Hasta aquí nos extendimos con este nuevo comentario sobre “Los Andes no creen en Dios”, producción de Antonio Eguino muy largamente esperada y que nos llegó con unas credenciales entre contradictorias y positivas. Recomendable para el engolosinamiento visual –salvo unas climáticas escenas tan mal resueltas que sospechamos ya estaba escaseando el presupuesto– el film nos ofrece una cinematografía pulcra y atrapante. Hay que tener el ojo despierto al detalle para no perderse los elementos que abundan en los muy logrados campos de la producción, ambientación, vestuario, etc. Esas son las virtudes que suma esta obra. No pocas, pero tampoco suficientes.

Un guión famélico y unas actuaciones de regular para abajo, con las excepciones ya apuntadas, traicionan definitivamente las intenciones de Eguino. Que el director bien pudo tomar más riesgos en la historia es muy cierto –hasta “El Atraco” era más polémica– pero debemos preguntarnos hasta qué punto esto es realmente necesario y no la proyección en celuloide de unas urgencias sociopolíticas mal resueltas. En fin, algo más de mordiente no le habría venido nada mal.

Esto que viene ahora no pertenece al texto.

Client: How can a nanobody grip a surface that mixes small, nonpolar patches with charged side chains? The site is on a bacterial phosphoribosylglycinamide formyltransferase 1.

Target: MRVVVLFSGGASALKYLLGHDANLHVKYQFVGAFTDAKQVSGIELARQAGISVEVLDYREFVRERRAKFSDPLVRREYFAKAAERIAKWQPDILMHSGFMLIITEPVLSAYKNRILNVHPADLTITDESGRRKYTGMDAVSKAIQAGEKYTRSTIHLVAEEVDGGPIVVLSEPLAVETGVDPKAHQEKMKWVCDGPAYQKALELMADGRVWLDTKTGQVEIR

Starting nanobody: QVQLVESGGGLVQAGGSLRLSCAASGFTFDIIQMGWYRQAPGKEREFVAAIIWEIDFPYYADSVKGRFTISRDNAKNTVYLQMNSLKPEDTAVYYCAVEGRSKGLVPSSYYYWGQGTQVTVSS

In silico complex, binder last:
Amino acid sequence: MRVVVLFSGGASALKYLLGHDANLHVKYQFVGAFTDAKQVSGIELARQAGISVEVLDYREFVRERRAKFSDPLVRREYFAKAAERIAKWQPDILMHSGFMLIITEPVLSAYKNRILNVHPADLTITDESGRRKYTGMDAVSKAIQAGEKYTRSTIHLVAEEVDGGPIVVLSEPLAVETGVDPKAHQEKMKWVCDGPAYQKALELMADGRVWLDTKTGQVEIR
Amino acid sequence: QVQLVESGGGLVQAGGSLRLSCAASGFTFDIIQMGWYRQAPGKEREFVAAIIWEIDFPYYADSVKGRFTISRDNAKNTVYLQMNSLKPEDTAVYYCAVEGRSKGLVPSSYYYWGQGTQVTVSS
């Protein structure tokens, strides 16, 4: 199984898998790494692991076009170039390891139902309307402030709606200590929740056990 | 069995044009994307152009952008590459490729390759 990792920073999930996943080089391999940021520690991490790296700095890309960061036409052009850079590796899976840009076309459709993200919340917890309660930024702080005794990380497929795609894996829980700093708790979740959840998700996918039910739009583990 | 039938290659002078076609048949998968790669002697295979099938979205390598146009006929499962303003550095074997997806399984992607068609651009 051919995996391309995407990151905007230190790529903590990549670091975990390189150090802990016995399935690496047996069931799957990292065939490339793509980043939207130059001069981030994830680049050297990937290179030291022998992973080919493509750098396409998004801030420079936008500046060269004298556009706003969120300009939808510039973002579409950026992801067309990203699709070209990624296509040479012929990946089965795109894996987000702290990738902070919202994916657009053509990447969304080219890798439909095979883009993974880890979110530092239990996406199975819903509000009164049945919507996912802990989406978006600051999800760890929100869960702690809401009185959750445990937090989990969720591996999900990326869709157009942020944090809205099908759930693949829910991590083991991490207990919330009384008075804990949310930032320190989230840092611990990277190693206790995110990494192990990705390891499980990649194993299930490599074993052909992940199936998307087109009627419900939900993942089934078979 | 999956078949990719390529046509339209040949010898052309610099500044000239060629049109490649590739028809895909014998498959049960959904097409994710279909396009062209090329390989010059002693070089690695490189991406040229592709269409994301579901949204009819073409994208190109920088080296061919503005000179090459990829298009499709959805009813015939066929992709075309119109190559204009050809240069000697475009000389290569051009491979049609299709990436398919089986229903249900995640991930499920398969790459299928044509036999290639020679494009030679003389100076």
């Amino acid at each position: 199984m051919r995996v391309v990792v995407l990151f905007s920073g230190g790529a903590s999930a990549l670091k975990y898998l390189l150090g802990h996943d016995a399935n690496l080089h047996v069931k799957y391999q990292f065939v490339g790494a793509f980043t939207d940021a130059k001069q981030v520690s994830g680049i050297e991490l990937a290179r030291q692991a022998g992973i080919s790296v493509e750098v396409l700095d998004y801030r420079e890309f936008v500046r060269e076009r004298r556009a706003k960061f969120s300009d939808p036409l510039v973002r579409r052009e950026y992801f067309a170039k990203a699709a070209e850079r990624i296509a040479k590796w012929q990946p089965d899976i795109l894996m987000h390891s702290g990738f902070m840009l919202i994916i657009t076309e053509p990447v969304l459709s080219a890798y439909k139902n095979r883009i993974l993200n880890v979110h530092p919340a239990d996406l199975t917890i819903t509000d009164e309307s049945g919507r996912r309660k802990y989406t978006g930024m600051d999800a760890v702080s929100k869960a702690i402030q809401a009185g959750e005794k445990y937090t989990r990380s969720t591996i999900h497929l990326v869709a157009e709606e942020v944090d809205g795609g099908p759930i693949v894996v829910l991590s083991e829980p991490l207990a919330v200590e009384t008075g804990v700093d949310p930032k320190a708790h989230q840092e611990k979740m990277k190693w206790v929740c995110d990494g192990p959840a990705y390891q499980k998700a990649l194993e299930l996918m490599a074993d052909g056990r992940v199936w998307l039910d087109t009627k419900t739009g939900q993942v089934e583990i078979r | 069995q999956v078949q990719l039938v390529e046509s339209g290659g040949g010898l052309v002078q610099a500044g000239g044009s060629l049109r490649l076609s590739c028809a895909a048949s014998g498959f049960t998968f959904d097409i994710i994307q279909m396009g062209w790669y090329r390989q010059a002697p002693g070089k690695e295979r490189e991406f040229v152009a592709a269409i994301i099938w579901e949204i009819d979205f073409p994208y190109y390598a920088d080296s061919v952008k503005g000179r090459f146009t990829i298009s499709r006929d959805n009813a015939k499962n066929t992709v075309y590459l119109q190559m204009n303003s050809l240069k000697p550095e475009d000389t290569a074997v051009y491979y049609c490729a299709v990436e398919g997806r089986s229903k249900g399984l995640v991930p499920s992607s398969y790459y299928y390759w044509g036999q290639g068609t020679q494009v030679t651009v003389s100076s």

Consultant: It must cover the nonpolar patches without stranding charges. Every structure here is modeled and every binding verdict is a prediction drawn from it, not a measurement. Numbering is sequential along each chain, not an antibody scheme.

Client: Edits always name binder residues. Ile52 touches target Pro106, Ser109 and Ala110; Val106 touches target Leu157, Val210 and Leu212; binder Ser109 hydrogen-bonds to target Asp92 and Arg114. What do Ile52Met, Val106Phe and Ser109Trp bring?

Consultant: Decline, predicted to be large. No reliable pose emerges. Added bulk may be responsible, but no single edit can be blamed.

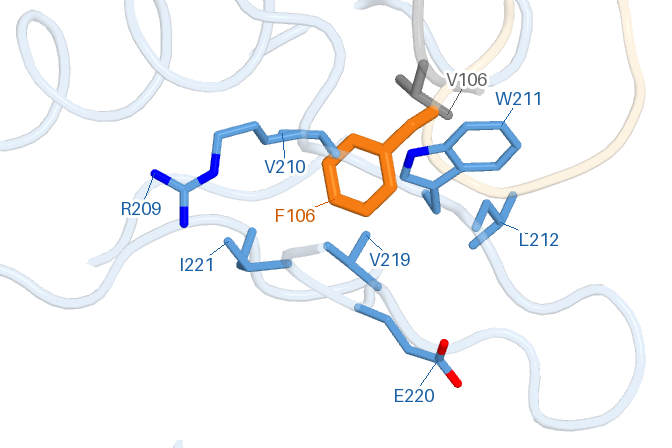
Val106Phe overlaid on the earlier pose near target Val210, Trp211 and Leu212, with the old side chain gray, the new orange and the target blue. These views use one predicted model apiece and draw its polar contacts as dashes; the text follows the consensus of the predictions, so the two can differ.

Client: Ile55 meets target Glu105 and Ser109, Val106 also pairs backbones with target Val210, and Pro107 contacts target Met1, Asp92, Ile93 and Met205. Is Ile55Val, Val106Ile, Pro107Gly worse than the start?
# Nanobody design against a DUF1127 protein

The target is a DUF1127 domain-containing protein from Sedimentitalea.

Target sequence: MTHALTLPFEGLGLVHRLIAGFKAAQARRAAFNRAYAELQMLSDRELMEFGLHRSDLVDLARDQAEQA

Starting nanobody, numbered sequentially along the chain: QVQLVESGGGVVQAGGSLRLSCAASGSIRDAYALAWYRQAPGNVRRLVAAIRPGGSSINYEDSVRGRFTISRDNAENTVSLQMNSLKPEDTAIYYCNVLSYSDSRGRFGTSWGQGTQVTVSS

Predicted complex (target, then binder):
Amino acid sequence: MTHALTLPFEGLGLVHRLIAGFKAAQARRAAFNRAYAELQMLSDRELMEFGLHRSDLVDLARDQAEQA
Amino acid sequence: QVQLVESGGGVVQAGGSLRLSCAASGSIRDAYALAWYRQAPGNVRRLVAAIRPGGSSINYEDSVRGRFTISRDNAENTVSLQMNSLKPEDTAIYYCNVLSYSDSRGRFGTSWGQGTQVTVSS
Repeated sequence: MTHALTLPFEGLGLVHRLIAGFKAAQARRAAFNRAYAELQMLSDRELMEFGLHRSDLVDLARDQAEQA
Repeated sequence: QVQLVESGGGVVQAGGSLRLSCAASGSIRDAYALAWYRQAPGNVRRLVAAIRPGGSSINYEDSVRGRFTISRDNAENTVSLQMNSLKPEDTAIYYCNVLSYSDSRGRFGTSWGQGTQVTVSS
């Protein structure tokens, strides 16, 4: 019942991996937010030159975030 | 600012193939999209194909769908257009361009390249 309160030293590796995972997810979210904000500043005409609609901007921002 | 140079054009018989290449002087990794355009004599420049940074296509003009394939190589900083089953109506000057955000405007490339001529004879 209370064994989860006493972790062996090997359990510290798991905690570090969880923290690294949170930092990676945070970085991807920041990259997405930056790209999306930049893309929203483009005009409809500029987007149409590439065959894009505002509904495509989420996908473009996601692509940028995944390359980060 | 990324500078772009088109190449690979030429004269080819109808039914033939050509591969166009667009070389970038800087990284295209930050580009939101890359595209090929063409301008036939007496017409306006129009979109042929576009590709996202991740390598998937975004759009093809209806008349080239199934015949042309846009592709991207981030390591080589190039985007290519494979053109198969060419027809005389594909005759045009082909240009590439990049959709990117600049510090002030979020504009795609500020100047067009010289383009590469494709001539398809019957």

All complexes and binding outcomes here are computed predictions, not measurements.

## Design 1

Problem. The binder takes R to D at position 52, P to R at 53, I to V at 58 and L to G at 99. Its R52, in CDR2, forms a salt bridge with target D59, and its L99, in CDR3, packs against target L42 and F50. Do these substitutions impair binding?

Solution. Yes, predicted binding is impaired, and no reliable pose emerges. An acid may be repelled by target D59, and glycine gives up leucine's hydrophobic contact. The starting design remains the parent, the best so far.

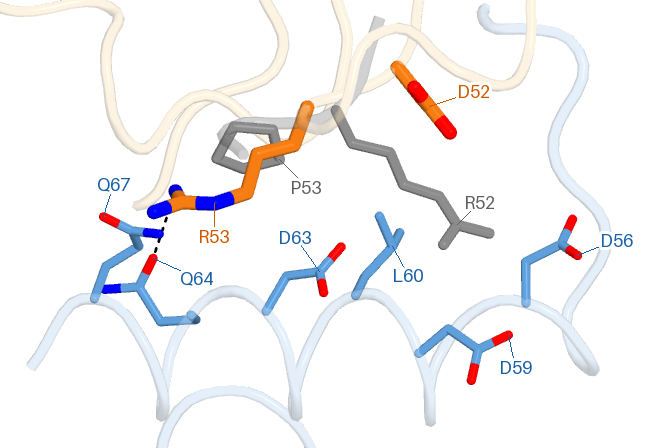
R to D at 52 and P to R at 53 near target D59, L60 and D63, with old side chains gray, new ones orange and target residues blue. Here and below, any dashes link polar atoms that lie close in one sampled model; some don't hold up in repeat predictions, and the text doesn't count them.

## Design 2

Finalmente, tenemos en “Los Andes no creen en Dios” una notable recreación artística de una época ya muy distante. Esta es ahí muy fuerte, como en la reputación de su director, el único realizador nacional que ha sabido confrontar la memoria histórica con el tesón necesario para no palidecer en el camino. Pero el pésimo guión, una historia minimizada en su atractivo original, las tristes actuaciones y la falta de una contextura narrativa declarada y conclusiva, eliminan las posibilidades de que esta sea más que una película que no aburre. Si le interesan las películas de época, regrese a las asiáticas. Para conocer a Costa Du Rels o la corriente costumbrista, refiérase a sus libros. La montaña, por suerte, sigue y seguirá ahí.